ここから読み取れる事は、関東に大王が有り、その英雄譚が元々存在していた。と言う事である。近畿和政権は8世紀初頭の時期に、元々有った関東地方の王者の説話を都合よく盗み取り、あたかも大昔から関東も近畿和政権の支配領域であったかのように「日本書紀」「古事記」に記述したのである。

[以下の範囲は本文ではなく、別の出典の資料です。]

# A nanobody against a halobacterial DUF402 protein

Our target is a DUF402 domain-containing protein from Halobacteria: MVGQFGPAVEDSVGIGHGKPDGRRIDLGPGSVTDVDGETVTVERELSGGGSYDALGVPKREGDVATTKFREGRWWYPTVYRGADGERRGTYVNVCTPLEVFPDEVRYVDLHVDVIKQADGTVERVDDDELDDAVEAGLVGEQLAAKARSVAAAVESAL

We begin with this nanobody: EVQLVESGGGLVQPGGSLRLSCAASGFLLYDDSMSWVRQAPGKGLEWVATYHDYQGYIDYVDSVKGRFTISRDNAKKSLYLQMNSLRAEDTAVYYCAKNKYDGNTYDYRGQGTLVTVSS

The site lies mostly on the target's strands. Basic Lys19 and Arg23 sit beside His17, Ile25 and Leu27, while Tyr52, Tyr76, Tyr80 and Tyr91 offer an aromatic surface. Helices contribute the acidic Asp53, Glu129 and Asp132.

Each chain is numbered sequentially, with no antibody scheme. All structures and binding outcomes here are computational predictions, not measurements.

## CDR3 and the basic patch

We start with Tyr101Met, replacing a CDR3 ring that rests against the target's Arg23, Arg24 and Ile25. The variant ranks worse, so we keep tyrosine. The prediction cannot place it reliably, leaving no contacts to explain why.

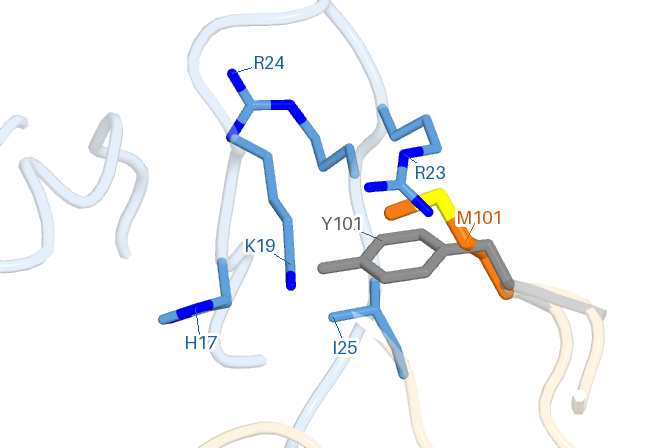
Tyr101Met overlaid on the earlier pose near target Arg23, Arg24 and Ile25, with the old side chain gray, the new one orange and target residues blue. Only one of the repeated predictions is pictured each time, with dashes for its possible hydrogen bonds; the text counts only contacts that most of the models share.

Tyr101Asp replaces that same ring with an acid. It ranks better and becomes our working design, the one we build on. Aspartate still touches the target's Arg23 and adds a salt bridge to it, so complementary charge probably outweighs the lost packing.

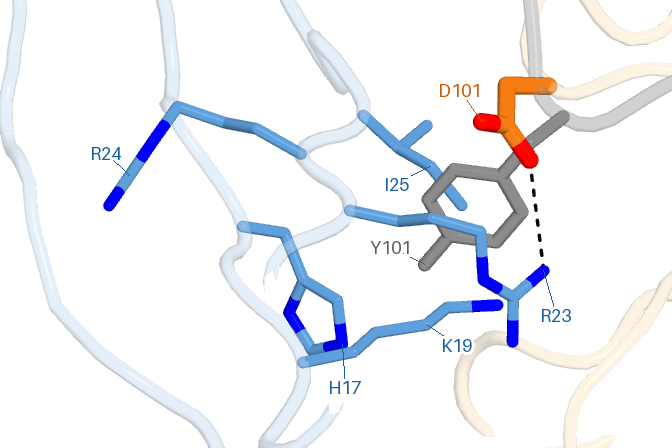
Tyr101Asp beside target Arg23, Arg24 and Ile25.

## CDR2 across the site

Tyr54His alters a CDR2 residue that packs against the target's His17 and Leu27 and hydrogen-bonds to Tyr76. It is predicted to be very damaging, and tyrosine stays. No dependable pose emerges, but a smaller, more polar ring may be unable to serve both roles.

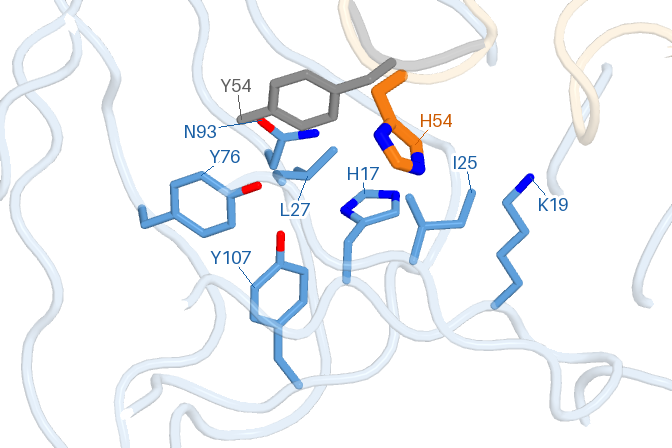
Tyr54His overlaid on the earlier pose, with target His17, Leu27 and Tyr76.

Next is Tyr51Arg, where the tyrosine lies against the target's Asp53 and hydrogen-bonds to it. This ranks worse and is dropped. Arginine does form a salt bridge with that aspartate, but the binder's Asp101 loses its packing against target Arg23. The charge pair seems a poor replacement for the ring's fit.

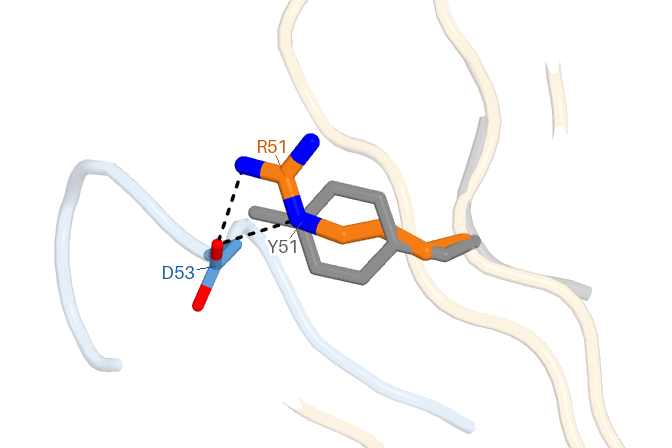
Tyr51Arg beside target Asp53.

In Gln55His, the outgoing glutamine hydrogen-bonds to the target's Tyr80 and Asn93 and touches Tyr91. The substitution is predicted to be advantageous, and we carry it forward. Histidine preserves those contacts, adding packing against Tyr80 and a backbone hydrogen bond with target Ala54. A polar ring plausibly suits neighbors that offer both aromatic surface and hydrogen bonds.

「日本書紀」「景行紀」の日本武尊記事は、彦狹嶋王の大和から関東への往路が日本武尊の帰還コースへと流用されたものだと見る事が出来る。そのコースは以下のようである。

上野→碓日坂→信濃→美濃→尾張。

近畿和政権の成立は701年3月21日である。それまでは各地域ごとに王朝が有った。しかも、恐らく近畿和政権が一定の力を付けて台頭してくるのは、早くても7世紀の中頃に過ぎないと考えられる。日本武尊の英雄譚は、日本列島に林立した幾多の王権の説話を取り込んで作られている。その薄皮を少しづつ剥がしてゆけば、古代日本列島の大王たちの、生き生きとした姿が、我々現代人の前に現れてくる。古田武彦氏が九州王朝説を1969年に発表されてから、既に半世紀以上の年月が経っている。1969年以降も様々な出土遺物、遺跡が発見され、九州王朝説の揺るぎない正しさが日々立証されている。古代、日本列島にはいくつもの王朝が有った。それぞれの神を持ち、誇らかに生きていた。その輝ける古代についての論証を、日本歴史の根幹に据えなければ、この国の民主主義は育ちえない。歴史は民が作るのだ。